For the last three decades, Peter Herbeck and the other two principals at Renewal Ministries, President Ralph Martin and Sr. Ann Shields, have been at the forefront of the new evangelization.  I’d urge any among the Catholic Exchange community who do not know their TV and radio programs and their books to connect with them.

When we spoke, Peter Herbeck pointed out that while this is a tremendous time of pruning in the Catholic Church, a time of disciplining and judgment, it’s also a time when buds are bursting with new life around the world.  His work in the U.S. and in 27 other countries brings him into contact with bishops, priests, and lay people who have a profound understanding of the role of Scripture and a Christian worldview.

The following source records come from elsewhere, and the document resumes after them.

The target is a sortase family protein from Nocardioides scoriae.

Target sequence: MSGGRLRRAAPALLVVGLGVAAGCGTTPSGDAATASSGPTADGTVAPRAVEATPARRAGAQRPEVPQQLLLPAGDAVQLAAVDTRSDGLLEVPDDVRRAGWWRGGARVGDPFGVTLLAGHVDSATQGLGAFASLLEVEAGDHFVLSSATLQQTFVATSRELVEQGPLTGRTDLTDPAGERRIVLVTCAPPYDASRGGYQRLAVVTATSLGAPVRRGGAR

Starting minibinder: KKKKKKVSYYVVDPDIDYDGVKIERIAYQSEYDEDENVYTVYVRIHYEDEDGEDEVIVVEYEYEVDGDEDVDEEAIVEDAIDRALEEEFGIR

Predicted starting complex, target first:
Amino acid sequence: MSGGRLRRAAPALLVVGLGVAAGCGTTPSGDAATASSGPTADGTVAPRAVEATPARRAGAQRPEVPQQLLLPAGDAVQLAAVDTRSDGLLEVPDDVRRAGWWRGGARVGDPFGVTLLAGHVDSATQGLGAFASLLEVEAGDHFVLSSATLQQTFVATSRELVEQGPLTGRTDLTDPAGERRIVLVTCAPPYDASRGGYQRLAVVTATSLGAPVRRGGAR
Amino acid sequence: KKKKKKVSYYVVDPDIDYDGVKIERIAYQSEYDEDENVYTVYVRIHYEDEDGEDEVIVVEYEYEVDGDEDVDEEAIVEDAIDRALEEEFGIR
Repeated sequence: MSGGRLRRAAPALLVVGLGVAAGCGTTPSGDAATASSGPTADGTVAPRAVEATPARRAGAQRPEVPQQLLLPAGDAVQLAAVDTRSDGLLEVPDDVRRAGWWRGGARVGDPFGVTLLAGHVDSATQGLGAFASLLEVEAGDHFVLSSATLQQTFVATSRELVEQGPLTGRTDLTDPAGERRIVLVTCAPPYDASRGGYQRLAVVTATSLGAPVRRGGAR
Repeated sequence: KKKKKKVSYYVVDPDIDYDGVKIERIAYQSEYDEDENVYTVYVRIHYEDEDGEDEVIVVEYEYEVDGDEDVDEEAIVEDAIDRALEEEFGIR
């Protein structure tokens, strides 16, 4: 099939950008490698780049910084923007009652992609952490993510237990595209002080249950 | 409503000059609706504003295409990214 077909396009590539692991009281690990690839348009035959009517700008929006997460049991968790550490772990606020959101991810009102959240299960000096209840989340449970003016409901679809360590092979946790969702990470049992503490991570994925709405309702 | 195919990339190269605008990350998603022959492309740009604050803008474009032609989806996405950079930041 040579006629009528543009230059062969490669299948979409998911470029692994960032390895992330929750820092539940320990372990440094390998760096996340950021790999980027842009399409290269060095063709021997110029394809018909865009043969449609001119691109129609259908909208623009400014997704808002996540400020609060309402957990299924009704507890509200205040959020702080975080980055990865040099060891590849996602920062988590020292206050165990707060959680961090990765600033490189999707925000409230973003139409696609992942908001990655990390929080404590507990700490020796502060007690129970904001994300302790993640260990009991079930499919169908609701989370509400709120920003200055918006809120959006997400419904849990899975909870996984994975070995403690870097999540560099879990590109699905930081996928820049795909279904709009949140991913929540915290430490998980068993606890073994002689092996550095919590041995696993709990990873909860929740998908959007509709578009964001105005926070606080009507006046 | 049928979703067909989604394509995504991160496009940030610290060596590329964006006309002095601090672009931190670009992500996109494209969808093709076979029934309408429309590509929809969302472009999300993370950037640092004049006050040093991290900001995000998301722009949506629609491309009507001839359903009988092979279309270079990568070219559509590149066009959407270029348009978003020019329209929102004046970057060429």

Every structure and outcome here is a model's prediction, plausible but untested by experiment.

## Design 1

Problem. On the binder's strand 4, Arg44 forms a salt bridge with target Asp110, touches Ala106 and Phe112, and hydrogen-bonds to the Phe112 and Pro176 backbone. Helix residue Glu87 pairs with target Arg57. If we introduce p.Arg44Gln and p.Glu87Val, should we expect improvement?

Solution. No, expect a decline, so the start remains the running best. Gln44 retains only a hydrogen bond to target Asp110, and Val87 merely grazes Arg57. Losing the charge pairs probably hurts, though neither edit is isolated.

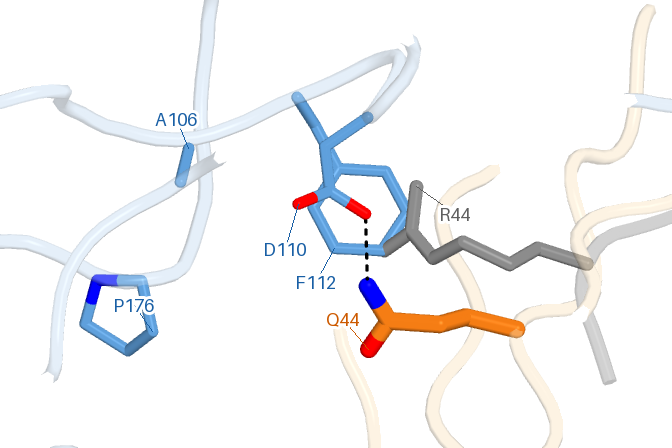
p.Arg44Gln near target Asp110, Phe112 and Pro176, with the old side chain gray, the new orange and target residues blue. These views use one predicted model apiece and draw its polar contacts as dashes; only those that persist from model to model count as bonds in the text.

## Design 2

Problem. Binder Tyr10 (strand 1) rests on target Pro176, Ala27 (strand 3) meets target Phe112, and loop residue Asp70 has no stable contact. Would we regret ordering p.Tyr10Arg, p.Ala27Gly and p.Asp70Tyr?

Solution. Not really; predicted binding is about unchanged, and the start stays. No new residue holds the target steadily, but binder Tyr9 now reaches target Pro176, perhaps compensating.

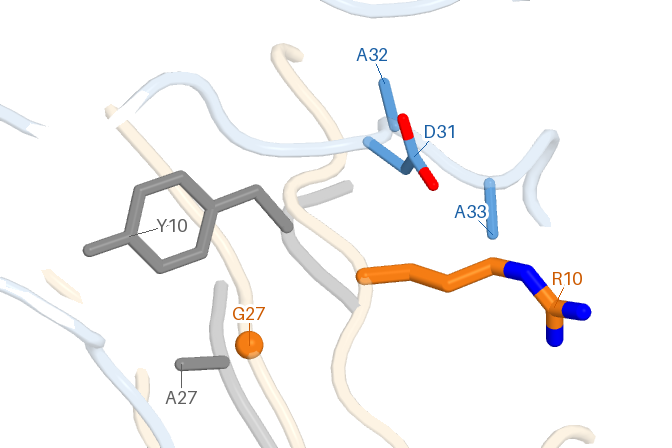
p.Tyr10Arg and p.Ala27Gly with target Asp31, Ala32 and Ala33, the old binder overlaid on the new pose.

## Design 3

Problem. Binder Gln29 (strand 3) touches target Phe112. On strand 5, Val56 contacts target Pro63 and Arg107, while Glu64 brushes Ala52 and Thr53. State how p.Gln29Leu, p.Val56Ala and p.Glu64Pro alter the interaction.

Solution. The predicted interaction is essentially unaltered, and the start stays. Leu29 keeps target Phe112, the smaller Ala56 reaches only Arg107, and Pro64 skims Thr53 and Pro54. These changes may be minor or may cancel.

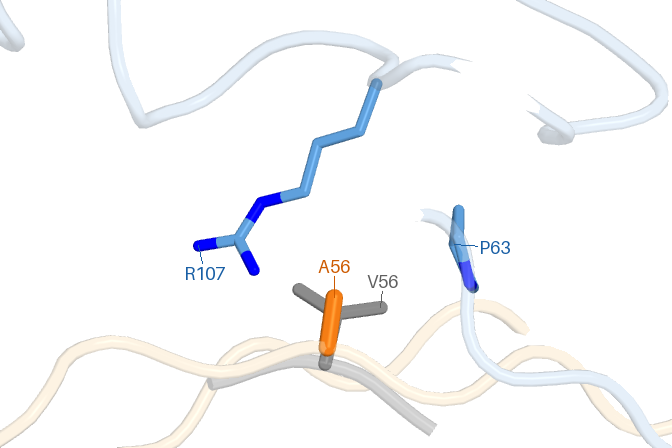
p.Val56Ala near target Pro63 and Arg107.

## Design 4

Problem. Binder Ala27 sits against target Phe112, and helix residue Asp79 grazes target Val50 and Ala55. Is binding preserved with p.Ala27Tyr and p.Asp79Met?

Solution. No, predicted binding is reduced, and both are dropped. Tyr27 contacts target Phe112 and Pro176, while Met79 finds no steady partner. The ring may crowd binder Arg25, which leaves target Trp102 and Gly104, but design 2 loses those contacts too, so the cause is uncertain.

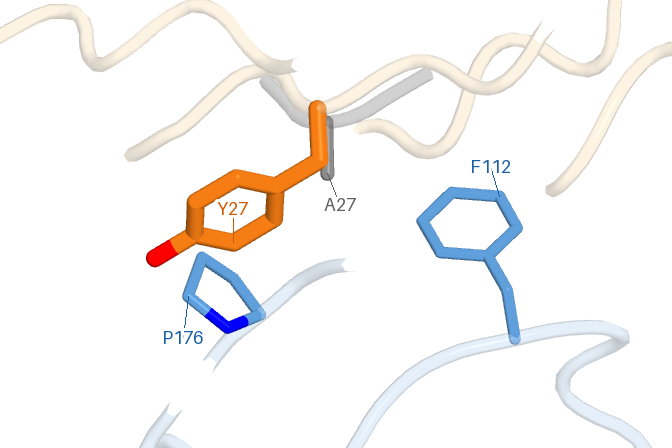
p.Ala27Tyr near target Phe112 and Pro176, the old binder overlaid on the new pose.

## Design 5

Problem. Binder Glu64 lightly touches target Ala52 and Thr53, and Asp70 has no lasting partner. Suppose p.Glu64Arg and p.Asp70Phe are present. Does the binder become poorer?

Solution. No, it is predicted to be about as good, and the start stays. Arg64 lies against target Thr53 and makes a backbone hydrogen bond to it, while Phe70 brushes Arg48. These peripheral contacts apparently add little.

At the same time, he pointed out that seminary training remains, by and large, devoted to academics and personal formation.  Very little is done to encourage future-priests to disciple the lay people in their parishes.  “Watch me do this, you do it with me, and then you go do it on your own.  It [the discipleship model] is just not there—it’s not built into our formation process,” Herbeck says.  Those priests who know how to release the spiritual giftedness of lay leaders, according to Herbeck, either have an instinct for doing so or acquire the knack through association with ecclesial movements.

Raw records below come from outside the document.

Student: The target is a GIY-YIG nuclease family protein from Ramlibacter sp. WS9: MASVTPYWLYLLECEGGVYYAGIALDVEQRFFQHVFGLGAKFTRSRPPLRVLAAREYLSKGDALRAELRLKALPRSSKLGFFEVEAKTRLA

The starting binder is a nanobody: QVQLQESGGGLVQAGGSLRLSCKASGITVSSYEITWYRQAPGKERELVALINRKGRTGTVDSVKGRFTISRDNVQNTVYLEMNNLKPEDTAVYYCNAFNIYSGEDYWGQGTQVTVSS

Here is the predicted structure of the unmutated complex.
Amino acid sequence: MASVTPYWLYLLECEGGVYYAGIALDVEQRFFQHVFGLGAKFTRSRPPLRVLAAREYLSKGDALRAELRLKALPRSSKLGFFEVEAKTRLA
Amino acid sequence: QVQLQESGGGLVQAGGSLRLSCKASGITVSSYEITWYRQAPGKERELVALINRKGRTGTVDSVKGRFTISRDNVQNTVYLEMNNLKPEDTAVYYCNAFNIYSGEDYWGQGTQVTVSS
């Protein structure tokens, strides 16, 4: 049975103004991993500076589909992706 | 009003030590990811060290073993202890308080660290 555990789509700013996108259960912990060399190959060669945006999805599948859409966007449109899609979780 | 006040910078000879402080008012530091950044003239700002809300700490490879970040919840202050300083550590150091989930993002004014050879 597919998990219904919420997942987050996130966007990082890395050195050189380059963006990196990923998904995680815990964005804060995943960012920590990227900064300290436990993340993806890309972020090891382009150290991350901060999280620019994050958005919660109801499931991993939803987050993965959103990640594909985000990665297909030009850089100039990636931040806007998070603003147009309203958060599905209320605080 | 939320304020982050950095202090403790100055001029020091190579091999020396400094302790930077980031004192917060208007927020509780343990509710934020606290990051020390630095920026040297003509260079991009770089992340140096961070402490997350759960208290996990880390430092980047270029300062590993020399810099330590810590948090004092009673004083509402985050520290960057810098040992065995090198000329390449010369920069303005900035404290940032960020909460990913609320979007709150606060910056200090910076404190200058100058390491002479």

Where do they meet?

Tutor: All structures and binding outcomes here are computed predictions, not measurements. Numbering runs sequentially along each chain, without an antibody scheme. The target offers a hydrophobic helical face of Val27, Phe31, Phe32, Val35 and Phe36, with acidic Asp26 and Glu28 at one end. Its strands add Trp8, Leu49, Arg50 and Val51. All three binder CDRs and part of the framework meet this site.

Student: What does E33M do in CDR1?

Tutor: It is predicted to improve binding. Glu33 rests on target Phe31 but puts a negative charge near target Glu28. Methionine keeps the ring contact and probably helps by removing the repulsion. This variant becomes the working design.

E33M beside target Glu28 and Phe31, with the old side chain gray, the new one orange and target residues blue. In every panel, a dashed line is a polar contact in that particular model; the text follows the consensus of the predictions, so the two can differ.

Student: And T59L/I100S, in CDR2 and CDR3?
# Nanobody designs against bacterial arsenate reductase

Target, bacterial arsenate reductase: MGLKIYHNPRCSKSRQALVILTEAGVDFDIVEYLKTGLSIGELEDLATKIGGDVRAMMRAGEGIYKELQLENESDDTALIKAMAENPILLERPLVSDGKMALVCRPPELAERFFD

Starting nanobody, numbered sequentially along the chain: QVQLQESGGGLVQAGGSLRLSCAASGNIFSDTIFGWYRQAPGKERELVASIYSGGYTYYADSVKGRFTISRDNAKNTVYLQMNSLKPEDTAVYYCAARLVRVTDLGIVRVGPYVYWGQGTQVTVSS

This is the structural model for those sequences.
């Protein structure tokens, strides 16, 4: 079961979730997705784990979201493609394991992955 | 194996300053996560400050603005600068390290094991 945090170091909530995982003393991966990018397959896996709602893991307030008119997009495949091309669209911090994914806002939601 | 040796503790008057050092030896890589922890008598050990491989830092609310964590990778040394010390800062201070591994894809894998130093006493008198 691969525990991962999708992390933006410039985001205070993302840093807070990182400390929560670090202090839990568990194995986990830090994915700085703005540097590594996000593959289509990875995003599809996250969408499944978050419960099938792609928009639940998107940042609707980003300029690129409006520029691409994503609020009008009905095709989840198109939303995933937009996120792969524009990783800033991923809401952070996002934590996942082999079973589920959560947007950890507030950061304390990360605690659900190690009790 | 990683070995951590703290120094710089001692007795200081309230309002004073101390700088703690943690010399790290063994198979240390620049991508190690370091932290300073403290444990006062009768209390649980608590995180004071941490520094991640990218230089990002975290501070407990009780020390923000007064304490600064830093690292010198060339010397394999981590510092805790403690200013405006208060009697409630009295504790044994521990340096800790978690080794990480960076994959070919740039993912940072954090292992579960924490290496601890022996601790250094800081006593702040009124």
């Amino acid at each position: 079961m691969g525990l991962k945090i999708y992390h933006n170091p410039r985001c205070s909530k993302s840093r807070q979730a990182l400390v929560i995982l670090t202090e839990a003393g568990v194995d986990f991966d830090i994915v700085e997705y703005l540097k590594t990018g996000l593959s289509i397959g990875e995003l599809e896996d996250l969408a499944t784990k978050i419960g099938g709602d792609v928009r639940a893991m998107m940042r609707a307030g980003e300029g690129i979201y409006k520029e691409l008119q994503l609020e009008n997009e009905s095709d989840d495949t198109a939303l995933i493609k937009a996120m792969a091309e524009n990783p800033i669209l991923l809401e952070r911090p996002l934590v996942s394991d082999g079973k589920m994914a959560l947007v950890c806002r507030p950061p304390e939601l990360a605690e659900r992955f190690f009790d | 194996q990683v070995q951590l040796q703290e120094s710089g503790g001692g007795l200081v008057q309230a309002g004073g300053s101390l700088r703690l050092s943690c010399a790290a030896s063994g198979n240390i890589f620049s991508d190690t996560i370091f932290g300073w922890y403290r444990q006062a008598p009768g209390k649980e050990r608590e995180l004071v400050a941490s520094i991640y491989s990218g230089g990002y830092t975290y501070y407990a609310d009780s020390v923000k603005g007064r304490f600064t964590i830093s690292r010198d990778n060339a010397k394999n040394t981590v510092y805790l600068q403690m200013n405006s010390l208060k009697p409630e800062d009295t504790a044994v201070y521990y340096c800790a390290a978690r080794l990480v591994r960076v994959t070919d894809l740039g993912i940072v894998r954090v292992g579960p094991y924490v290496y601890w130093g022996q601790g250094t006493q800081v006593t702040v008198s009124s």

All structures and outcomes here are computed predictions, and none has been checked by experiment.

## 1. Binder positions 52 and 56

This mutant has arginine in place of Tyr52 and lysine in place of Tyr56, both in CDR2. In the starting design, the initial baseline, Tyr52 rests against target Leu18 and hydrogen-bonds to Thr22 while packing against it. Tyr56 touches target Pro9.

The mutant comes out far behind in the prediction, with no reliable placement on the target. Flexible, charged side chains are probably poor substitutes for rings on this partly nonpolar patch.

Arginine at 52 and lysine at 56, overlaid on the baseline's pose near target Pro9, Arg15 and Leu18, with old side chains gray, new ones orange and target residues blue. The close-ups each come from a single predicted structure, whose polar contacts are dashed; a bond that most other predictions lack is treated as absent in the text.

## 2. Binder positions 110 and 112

While I can understand this, it still is a strange state of affairs.  Not only did Jesus teach and send out the 12 disciples to proclaim the Kingdom of God, but he also sent out a much larger contingent of 72 witnesses.  Jesus devoted much of this time to nurturing the faith of those in his company, and he commissioned them to begin witnessing before they understood his mission very well.  Right before Christ’s ascension, the disciples were still asking, “Will you now restore the Kingdom of Israel,” still believing that Jesus might become the temporal King of Israel.

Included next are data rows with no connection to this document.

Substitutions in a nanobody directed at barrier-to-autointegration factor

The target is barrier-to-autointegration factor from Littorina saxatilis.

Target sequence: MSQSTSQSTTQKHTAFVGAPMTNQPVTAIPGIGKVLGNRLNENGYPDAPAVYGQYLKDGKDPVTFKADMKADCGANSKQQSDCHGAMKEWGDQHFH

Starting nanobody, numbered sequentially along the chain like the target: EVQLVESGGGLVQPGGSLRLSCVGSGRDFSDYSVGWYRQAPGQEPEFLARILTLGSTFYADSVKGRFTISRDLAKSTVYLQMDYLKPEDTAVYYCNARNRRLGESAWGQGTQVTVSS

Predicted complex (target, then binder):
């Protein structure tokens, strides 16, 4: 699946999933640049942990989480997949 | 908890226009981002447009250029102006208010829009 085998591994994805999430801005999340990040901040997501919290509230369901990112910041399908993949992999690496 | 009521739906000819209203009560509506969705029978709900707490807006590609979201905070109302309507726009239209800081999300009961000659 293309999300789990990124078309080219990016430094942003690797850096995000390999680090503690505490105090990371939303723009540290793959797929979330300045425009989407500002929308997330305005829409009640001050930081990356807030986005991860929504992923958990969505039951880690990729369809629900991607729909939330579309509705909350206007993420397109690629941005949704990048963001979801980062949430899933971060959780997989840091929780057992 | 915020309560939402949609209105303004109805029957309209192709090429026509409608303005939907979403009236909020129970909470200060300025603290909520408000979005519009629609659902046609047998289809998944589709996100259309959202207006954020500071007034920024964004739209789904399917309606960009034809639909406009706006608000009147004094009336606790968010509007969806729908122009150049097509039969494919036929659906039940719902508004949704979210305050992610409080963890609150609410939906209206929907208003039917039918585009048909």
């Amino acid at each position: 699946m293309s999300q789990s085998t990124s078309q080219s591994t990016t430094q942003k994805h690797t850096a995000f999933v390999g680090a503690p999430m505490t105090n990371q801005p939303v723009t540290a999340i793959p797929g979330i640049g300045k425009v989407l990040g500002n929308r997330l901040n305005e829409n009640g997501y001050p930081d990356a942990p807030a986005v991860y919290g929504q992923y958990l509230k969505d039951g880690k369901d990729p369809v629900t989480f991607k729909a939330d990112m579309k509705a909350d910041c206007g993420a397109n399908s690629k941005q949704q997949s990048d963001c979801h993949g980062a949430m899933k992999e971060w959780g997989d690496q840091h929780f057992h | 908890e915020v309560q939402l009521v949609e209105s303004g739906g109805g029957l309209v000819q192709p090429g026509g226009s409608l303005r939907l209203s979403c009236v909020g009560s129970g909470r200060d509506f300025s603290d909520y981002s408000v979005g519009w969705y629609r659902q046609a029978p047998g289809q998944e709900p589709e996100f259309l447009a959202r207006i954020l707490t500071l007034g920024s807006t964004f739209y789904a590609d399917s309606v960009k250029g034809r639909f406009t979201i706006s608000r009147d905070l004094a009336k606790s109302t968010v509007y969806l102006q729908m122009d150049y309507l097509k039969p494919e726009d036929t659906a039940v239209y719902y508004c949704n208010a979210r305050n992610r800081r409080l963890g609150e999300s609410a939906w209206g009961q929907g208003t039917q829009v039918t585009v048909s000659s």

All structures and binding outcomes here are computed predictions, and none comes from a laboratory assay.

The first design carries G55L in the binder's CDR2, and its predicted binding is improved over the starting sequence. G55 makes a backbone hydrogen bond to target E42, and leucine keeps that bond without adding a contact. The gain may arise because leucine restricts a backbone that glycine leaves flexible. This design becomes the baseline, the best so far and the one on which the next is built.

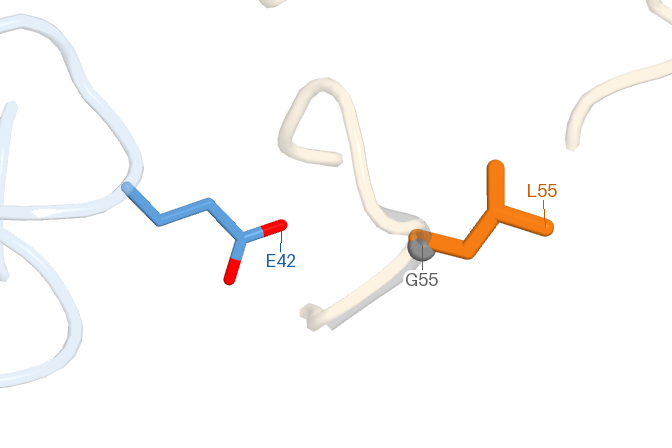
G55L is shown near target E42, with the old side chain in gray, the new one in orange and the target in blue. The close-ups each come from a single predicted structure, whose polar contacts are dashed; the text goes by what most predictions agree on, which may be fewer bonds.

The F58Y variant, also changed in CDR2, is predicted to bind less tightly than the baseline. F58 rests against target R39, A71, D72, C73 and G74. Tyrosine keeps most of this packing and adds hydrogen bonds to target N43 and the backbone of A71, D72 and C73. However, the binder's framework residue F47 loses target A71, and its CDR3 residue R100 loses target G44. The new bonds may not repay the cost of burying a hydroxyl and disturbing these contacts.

Jesus gave the Great Commission—to go into all the world and preach the Gospel—to all his followers.  This calling belongs to all Catholics by virtue of our baptism and confirmation, not any special appointment by church authorities.

Jesus’ “calculus” goes like this: 12 disciples plus 72 witnesses plus all those who will follow through the ages = the one Church he came to found, his bride, his body in the world.  And it didn’t matter to Jesus whether those witnessing were former madmen like Legion, “half-breeds” like the Samaritan woman at the well, betrayers like Peter, or murderers like Paul.  To all alike, he said and still says today, “You too go now into the vineyard.”

That’s not to say that the Church isn’t maintained through apostolic succession and the sacraments Jesus entrusted to his closes followers and their successors.  It is to say that the clergy must learn how to mentor and collaborate with the laity in teaching and witness.

On one of his return trips to Poland, John Paul the Great raised his index finger and said that the hour of the laity has struck.  He admonished them not to stand in the laity’s way but rather to lead them forward as good shepherds.

This is what faithful Catholics are hoping and praying for around the world.